*Directions for this task*. Copy all the lines of the listing below exactly. Skip the images.

*Data shown*.

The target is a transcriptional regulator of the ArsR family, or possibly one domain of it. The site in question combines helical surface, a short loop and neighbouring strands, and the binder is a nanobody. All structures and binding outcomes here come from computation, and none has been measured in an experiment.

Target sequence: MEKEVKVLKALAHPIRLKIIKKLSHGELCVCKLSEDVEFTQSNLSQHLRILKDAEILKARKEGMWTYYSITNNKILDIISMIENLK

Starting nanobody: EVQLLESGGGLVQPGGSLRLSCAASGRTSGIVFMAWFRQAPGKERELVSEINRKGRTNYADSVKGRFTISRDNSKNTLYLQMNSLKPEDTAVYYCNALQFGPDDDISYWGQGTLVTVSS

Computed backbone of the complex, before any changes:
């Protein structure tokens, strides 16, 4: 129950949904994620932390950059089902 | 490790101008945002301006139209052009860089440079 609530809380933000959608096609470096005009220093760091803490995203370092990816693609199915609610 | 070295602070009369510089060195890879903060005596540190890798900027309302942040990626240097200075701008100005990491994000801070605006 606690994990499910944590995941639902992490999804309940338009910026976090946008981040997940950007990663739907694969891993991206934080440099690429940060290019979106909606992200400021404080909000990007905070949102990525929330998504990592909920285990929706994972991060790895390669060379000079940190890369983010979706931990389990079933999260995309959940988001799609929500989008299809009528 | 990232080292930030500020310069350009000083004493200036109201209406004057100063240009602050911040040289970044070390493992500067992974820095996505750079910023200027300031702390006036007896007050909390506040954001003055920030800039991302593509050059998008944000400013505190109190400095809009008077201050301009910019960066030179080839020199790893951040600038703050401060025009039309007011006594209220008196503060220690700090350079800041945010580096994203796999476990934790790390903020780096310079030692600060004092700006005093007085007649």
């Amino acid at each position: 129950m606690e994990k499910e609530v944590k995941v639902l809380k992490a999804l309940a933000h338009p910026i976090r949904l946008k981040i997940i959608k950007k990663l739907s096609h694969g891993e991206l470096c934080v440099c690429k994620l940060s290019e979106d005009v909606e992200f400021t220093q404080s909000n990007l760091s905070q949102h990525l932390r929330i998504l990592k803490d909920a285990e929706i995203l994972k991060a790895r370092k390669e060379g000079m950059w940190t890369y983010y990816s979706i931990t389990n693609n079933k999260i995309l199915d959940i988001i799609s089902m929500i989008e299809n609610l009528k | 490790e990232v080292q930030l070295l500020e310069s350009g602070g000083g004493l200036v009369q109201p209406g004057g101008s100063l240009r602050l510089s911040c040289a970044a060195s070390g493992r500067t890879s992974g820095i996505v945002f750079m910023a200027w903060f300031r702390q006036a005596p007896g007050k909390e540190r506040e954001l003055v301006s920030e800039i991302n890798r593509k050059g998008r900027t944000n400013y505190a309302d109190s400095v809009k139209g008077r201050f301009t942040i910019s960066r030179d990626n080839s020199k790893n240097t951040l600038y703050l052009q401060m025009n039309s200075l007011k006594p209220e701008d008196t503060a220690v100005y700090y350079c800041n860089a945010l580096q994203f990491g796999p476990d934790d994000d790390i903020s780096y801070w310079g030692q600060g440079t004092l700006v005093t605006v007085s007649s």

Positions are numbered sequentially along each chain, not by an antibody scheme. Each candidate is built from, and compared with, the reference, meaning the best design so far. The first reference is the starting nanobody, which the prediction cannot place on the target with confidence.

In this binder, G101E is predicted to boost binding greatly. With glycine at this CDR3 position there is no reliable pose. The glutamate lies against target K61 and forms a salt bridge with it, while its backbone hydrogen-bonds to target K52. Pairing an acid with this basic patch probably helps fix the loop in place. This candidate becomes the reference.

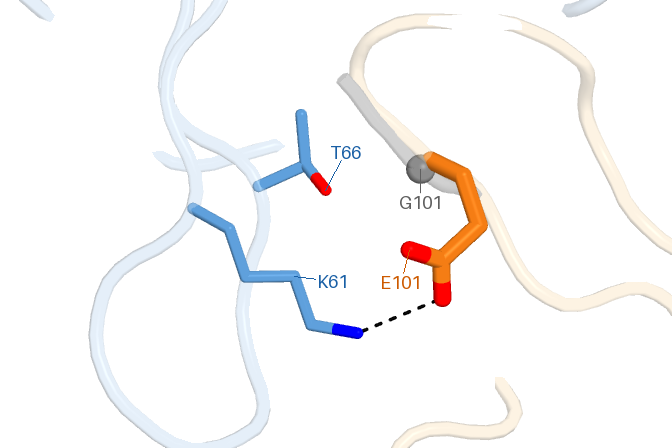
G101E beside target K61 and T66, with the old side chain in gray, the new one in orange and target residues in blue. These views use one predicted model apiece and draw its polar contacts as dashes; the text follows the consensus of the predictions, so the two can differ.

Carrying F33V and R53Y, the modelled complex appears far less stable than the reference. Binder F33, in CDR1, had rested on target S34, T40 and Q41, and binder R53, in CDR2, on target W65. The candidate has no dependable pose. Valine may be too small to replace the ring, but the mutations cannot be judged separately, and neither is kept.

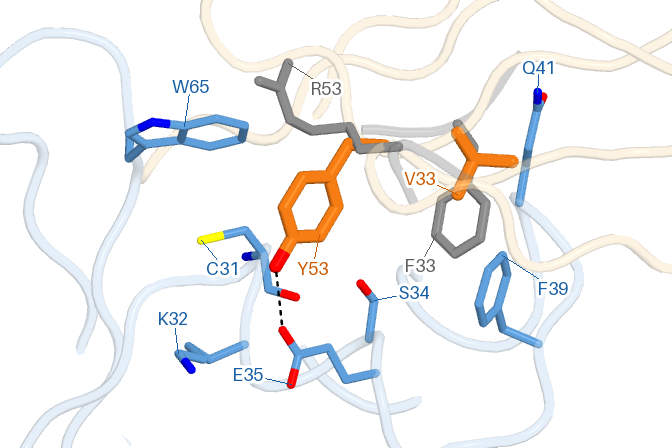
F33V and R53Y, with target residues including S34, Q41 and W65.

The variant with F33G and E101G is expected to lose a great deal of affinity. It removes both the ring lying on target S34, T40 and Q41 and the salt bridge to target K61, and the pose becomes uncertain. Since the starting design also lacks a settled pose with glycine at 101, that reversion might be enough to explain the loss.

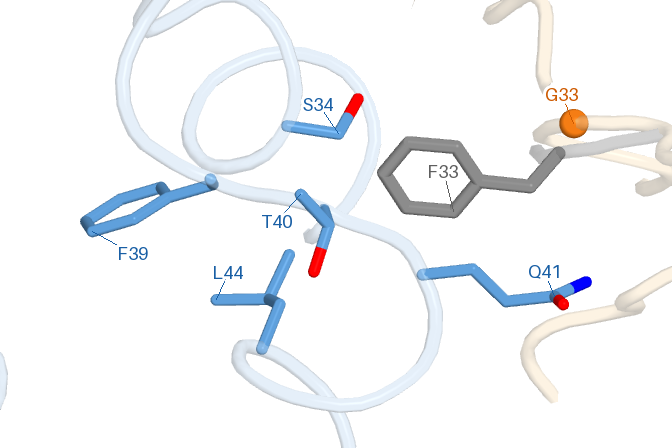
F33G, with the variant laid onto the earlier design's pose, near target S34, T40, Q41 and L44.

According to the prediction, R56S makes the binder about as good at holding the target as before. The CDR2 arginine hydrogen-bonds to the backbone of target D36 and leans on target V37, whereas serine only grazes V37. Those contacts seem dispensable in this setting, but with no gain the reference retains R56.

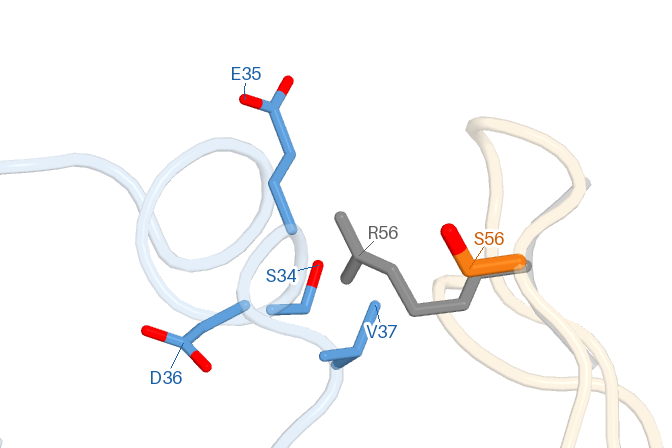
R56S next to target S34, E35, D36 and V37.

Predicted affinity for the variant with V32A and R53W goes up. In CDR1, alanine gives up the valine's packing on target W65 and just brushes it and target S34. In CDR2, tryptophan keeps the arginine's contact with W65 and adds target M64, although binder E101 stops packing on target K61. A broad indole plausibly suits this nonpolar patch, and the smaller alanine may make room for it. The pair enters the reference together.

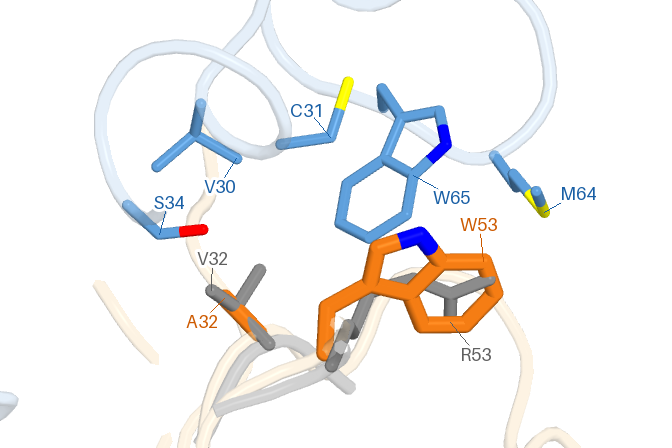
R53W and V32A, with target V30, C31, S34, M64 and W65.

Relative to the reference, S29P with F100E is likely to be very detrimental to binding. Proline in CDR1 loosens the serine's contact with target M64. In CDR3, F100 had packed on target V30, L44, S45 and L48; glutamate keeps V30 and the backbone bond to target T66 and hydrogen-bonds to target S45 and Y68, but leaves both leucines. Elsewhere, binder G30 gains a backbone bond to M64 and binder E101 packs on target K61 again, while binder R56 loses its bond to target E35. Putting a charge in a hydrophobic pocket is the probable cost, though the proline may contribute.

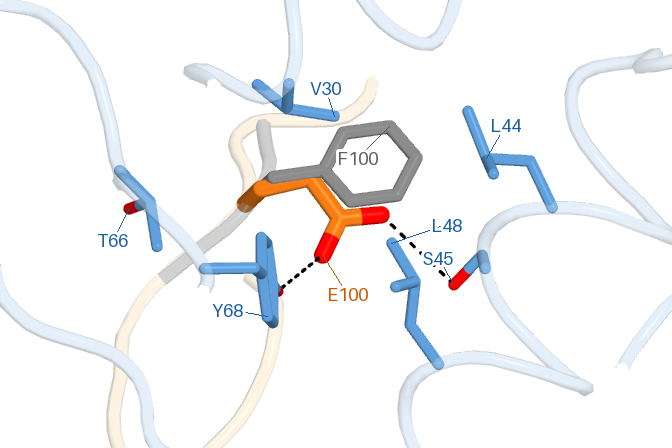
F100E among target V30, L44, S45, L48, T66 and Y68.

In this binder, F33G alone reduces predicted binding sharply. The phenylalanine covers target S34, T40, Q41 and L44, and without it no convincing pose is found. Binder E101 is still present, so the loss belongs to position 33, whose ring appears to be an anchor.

*Exercise solution*.
The target is a transcriptional regulator of the ArsR family, or possibly one domain of it. The site in question combines helical surface, a short loop and neighbouring strands, and the binder is a nanobody. All structures and binding outcomes here come from computation, and none has been measured in an experiment.

Target sequence: MEKEVKVLKALAHPIRLKIIKKLSHGELCVCKLSEDVEFTQSNLSQHLRILKDAEILKARKEGMWTYYSITNNKILDIISMIENLK

Starting nanobody: EVQLLESGGGLVQPGGSLRLSCAASGRTSGIVFMAWFRQAPGKERELVSEINRKGRTNYADSVKGRFTISRDNSKNTLYLQMNSLKPEDTAVYYCNALQFGPDDDISYWGQGTLVTVSS

Computed backbone of the complex, before any changes:
């Protein structure tokens, strides 16, 4: 129950949904994620932390950059089902 | 490790101008945002301006139209052009860089440079 609530809380933000959608096609470096005009220093760091803490995203370092990816693609199915609610 | 070295602070009369510089060195890879903060005596540190890798900027309302942040990626240097200075701008100005990491994000801070605006 606690994990499910944590995941639902992490999804309940338009910026976090946008981040997940950007990663739907694969891993991206934080440099690429940060290019979106909606992200400021404080909000990007905070949102990525929330998504990592909920285990929706994972991060790895390669060379000079940190890369983010979706931990389990079933999260995309959940988001799609929500989008299809009528 | 990232080292930030500020310069350009000083004493200036109201209406004057100063240009602050911040040289970044070390493992500067992974820095996505750079910023200027300031702390006036007896007050909390506040954001003055920030800039991302593509050059998008944000400013505190109190400095809009008077201050301009910019960066030179080839020199790893951040600038703050401060025009039309007011006594209220008196503060220690700090350079800041945010580096994203796999476990934790790390903020780096310079030692600060004092700006005093007085007649």
């Amino acid at each position: 129950m606690e994990k499910e609530v944590k995941v639902l809380k992490a999804l309940a933000h338009p910026i976090r949904l946008k981040i997940i959608k950007k990663l739907s096609h694969g891993e991206l470096c934080v440099c690429k994620l940060s290019e979106d005009v909606e992200f400021t220093q404080s909000n990007l760091s905070q949102h990525l932390r929330i998504l990592k803490d909920a285990e929706i995203l994972k991060a790895r370092k390669e060379g000079m950059w940190t890369y983010y990816s979706i931990t389990n693609n079933k999260i995309l199915d959940i988001i799609s089902m929500i989008e299809n609610l009528k | 490790e990232v080292q930030l070295l500020e310069s350009g602070g000083g004493l200036v009369q109201p209406g004057g101008s100063l240009r602050l510089s911040c040289a970044a060195s070390g493992r500067t890879s992974g820095i996505v945002f750079m910023a200027w903060f300031r702390q006036a005596p007896g007050k909390e540190r506040e954001l003055v301006s920030e800039i991302n890798r593509k050059g998008r900027t944000n400013y505190a309302d109190s400095v809009k139209g008077r201050f301009t942040i910019s960066r030179d990626n080839s020199k790893n240097t951040l600038y703050l052009q401060m025009n039309s200075l007011k006594p209220e701008d008196t503060a220690v100005y700090y350079c800041n860089a945010l580096q994203f990491g796999p476990d934790d994000d790390i903020s780096y801070w310079g030692q600060g440079t004092l700006v005093t605006v007085s007649s």

Positions are numbered sequentially along each chain, not by an antibody scheme. Each candidate is built from, and compared with, the reference, meaning the best design so far. The first reference is the starting nanobody, which the prediction cannot place on the target with confidence.

In this binder, G101E is predicted to boost binding greatly. With glycine at this CDR3 position there is no reliable pose. The glutamate lies against target K61 and forms a salt bridge with it, while its backbone hydrogen-bonds to target K52. Pairing an acid with this basic patch probably helps fix the loop in place. This candidate becomes the reference.

G101E beside target K61 and T66, with the old side chain in gray, the new one in orange and target residues in blue. These views use one predicted model apiece and draw its polar contacts as dashes; the text follows the consensus of the predictions, so the two can differ.

Carrying F33V and R53Y, the modelled complex appears far less stable than the reference. Binder F33, in CDR1, had rested on target S34, T40 and Q41, and binder R53, in CDR2, on target W65. The candidate has no dependable pose. Valine may be too small to replace the ring, but the mutations cannot be judged separately, and neither is kept.

F33V and R53Y, with target residues including S34, Q41 and W65.

The variant with F33G and E101G is expected to lose a great deal of affinity. It removes both the ring lying on target S34, T40 and Q41 and the salt bridge to target K61, and the pose becomes uncertain. Since the starting design also lacks a settled pose with glycine at 101, that reversion might be enough to explain the loss.

F33G, with the variant laid onto the earlier design's pose, near target S34, T40, Q41 and L44.

According to the prediction, R56S makes the binder about as good at holding the target as before. The CDR2 arginine hydrogen-bonds to the backbone of target D36 and leans on target V37, whereas serine only grazes V37. Those contacts seem dispensable in this setting, but with no gain the reference retains R56.

R56S next to target S34, E35, D36 and V37.

Predicted affinity for the variant with V32A and R53W goes up. In CDR1, alanine gives up the valine's packing on target W65 and just brushes it and target S34. In CDR2, tryptophan keeps the arginine's contact with W65 and adds target M64, although binder E101 stops packing on target K61. A broad indole plausibly suits this nonpolar patch, and the smaller alanine may make room for it. The pair enters the reference together.

R53W and V32A, with target V30, C31, S34, M64 and W65.

Relative to the reference, S29P with F100E is likely to be very detrimental to binding. Proline in CDR1 loosens the serine's contact with target M64. In CDR3, F100 had packed on target V30, L44, S45 and L48; glutamate keeps V30 and the backbone bond to target T66 and hydrogen-bonds to target S45 and Y68, but leaves both leucines. Elsewhere, binder G30 gains a backbone bond to M64 and binder E101 packs on target K61 again, while binder R56 loses its bond to target E35. Putting a charge in a hydrophobic pocket is the probable cost, though the proline may contribute.

F100E among target V30, L44, S45, L48, T66 and Y68.

In this binder, F33G alone reduces predicted binding sharply. The phenylalanine covers target S34, T40, Q41 and L44, and without it no convincing pose is found. Binder E101 is still present, so the loss belongs to position 33, whose ring appears to be an anchor.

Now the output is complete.